• PROMPT: What should be copied is the stretch of entries below from the line with "R to S at position 101, with" up to and including the line with "The binder's Y100 now", exactly and without images.

• THE DATA:
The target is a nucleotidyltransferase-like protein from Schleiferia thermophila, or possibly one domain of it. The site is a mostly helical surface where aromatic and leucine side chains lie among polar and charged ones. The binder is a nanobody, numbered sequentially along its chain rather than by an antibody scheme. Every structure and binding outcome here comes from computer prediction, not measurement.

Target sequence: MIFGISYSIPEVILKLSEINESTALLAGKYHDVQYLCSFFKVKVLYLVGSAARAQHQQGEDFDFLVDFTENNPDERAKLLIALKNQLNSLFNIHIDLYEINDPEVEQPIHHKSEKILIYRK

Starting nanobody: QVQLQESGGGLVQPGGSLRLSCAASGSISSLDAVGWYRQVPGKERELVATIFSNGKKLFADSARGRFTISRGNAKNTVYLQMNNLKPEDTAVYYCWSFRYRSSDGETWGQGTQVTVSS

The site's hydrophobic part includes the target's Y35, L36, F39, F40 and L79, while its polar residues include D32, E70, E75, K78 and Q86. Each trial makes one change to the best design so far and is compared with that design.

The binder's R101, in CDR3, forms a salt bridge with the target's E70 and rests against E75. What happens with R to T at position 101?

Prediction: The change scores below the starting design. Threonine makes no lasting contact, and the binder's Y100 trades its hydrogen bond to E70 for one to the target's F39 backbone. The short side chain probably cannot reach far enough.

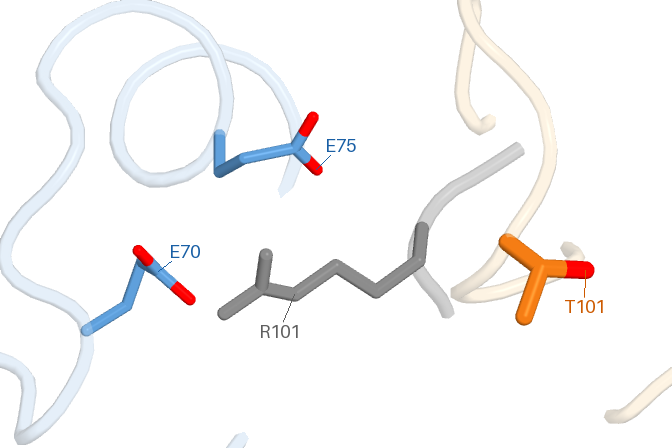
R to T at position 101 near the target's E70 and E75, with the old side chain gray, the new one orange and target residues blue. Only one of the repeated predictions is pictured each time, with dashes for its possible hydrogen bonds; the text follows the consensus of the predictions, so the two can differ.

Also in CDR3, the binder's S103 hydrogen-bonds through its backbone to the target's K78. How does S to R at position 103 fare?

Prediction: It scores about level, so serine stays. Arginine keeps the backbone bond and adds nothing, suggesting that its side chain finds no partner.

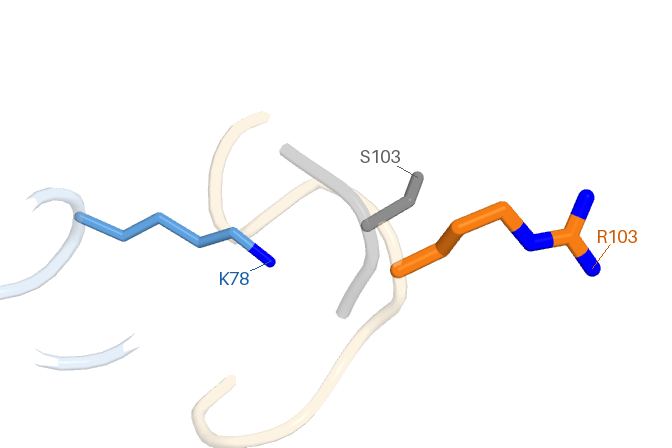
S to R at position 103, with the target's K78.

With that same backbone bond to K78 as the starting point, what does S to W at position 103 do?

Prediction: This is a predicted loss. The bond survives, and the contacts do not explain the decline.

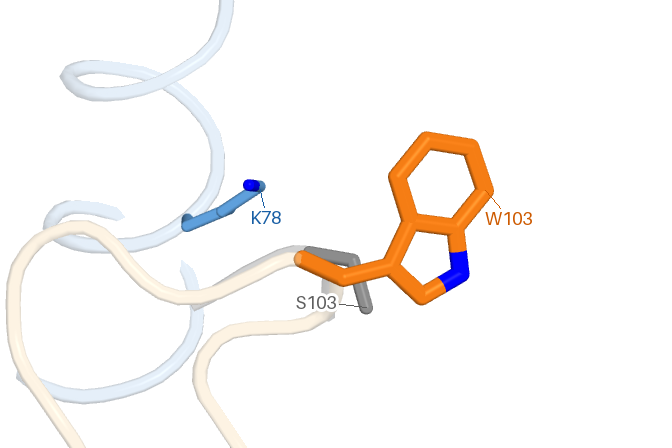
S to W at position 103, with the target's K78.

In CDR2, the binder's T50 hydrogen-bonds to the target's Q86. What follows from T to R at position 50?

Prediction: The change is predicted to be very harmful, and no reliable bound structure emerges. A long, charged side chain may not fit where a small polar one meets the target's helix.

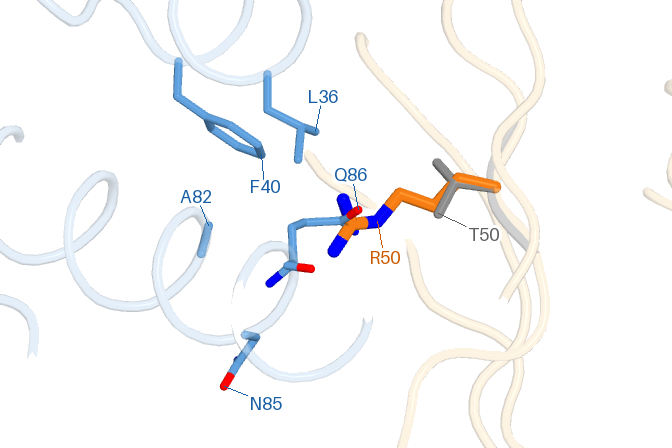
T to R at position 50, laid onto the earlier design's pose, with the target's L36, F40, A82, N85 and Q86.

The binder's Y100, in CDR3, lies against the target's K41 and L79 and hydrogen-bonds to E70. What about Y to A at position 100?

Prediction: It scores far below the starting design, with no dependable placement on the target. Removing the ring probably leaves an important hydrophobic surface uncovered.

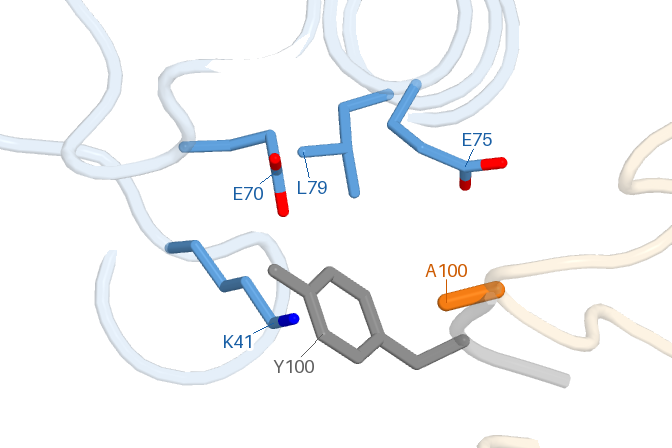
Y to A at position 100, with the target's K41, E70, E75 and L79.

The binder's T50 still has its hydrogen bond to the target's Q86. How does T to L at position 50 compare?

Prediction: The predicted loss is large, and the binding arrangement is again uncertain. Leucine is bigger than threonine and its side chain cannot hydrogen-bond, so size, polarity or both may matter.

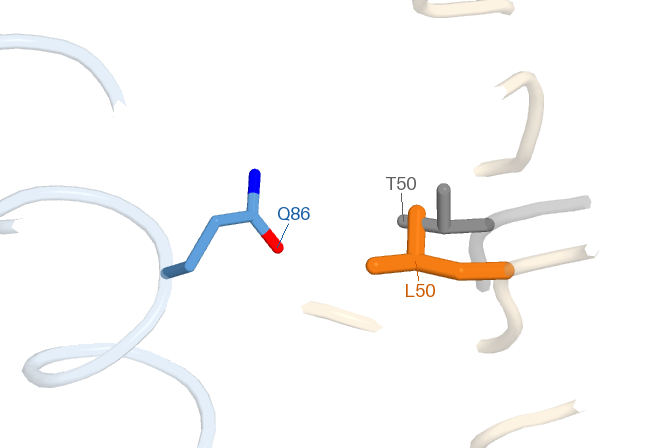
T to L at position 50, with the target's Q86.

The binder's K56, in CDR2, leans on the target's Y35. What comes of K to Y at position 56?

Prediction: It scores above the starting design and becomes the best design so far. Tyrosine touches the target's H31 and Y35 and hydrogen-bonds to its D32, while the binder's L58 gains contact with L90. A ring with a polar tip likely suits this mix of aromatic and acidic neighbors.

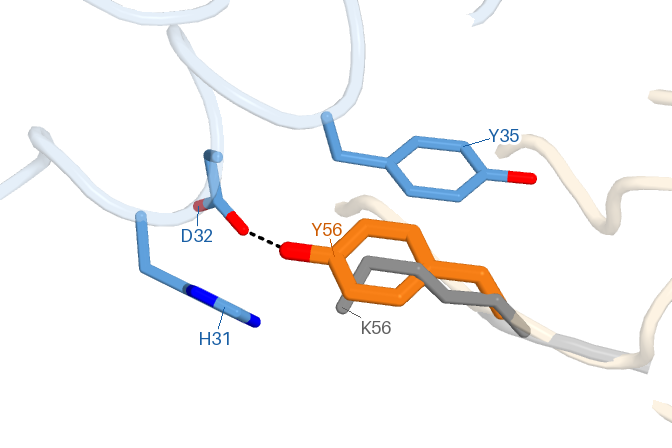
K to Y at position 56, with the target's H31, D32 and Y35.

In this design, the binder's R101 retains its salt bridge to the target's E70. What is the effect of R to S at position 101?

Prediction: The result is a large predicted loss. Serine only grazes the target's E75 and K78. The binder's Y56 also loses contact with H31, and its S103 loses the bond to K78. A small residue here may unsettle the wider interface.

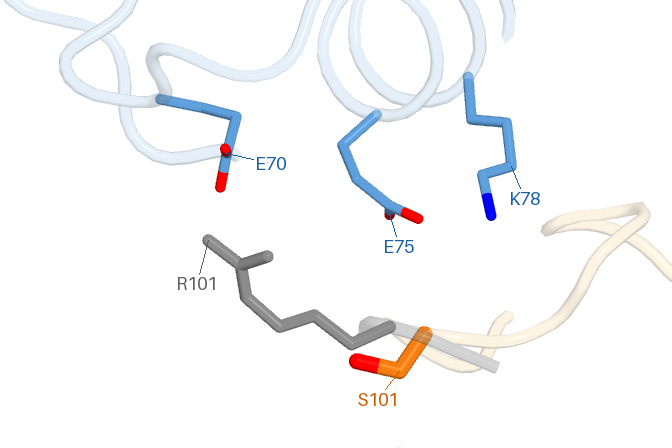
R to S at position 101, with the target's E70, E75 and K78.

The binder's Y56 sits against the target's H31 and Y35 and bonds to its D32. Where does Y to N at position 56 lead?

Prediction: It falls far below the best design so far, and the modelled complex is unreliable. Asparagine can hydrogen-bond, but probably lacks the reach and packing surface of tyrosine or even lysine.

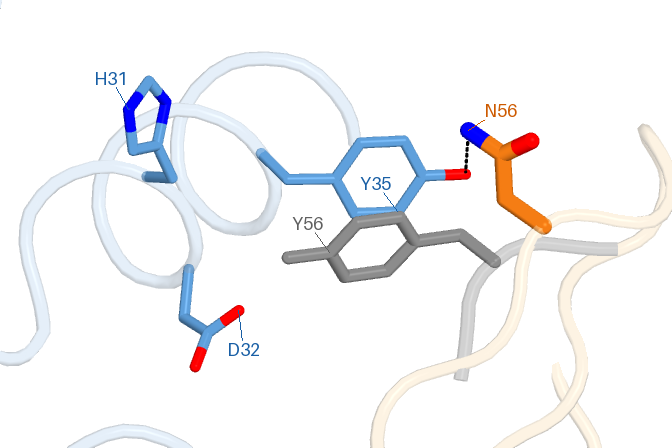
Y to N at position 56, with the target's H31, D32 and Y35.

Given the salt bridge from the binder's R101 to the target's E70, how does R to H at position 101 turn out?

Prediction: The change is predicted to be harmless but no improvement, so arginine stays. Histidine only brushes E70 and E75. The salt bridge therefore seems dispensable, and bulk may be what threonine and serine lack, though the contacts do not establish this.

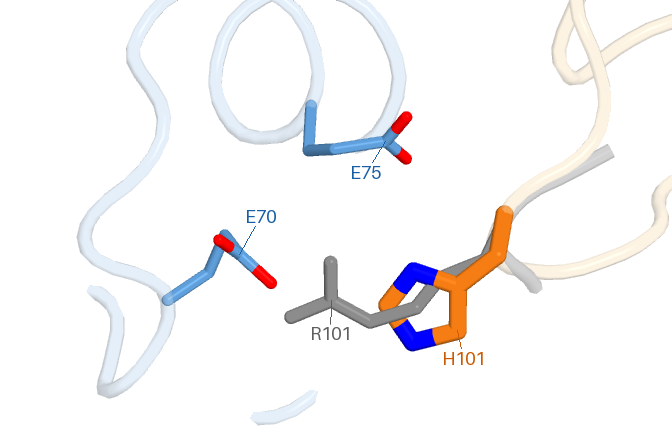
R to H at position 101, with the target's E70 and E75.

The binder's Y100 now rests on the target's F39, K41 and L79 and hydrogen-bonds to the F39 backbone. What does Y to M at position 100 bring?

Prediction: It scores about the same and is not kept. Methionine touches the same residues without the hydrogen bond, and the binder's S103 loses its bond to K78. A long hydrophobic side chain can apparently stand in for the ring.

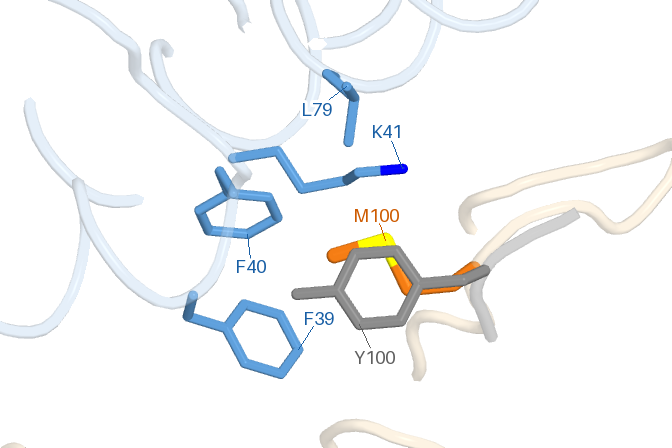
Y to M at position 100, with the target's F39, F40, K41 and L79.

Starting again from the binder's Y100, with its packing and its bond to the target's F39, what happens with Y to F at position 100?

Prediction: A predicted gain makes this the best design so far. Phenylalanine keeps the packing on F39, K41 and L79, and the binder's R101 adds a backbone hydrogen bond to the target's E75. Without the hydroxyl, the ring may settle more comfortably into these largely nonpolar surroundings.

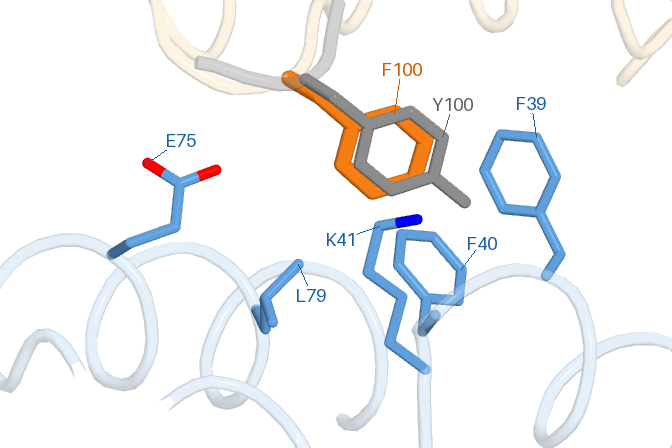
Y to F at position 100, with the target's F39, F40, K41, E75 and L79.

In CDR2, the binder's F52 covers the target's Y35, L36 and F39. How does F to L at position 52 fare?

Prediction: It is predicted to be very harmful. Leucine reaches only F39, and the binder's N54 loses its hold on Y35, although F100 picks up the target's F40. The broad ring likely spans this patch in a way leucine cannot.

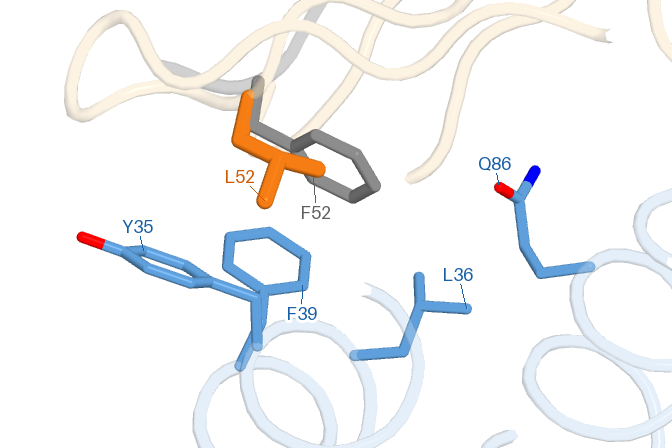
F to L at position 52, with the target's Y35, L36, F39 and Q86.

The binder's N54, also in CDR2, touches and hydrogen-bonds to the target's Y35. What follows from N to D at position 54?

• ANSWER BOX:
R to S at position 101, with the target's E70, E75 and K78.

The binder's Y56 sits against the target's H31 and Y35 and bonds to its D32. Where does Y to N at position 56 lead?

Prediction: It falls far below the best design so far, and the modelled complex is unreliable. Asparagine can hydrogen-bond, but probably lacks the reach and packing surface of tyrosine or even lysine.

Y to N at position 56, with the target's H31, D32 and Y35.

Given the salt bridge from the binder's R101 to the target's E70, how does R to H at position 101 turn out?

Prediction: The change is predicted to be harmless but no improvement, so arginine stays. Histidine only brushes E70 and E75. The salt bridge therefore seems dispensable, and bulk may be what threonine and serine lack, though the contacts do not establish this.

R to H at position 101, with the target's E70 and E75.

The binder's Y100 now rests on the target's F39, K41 and L79 and hydrogen-bonds to the F39 backbone. What does Y to M at position 100 bring?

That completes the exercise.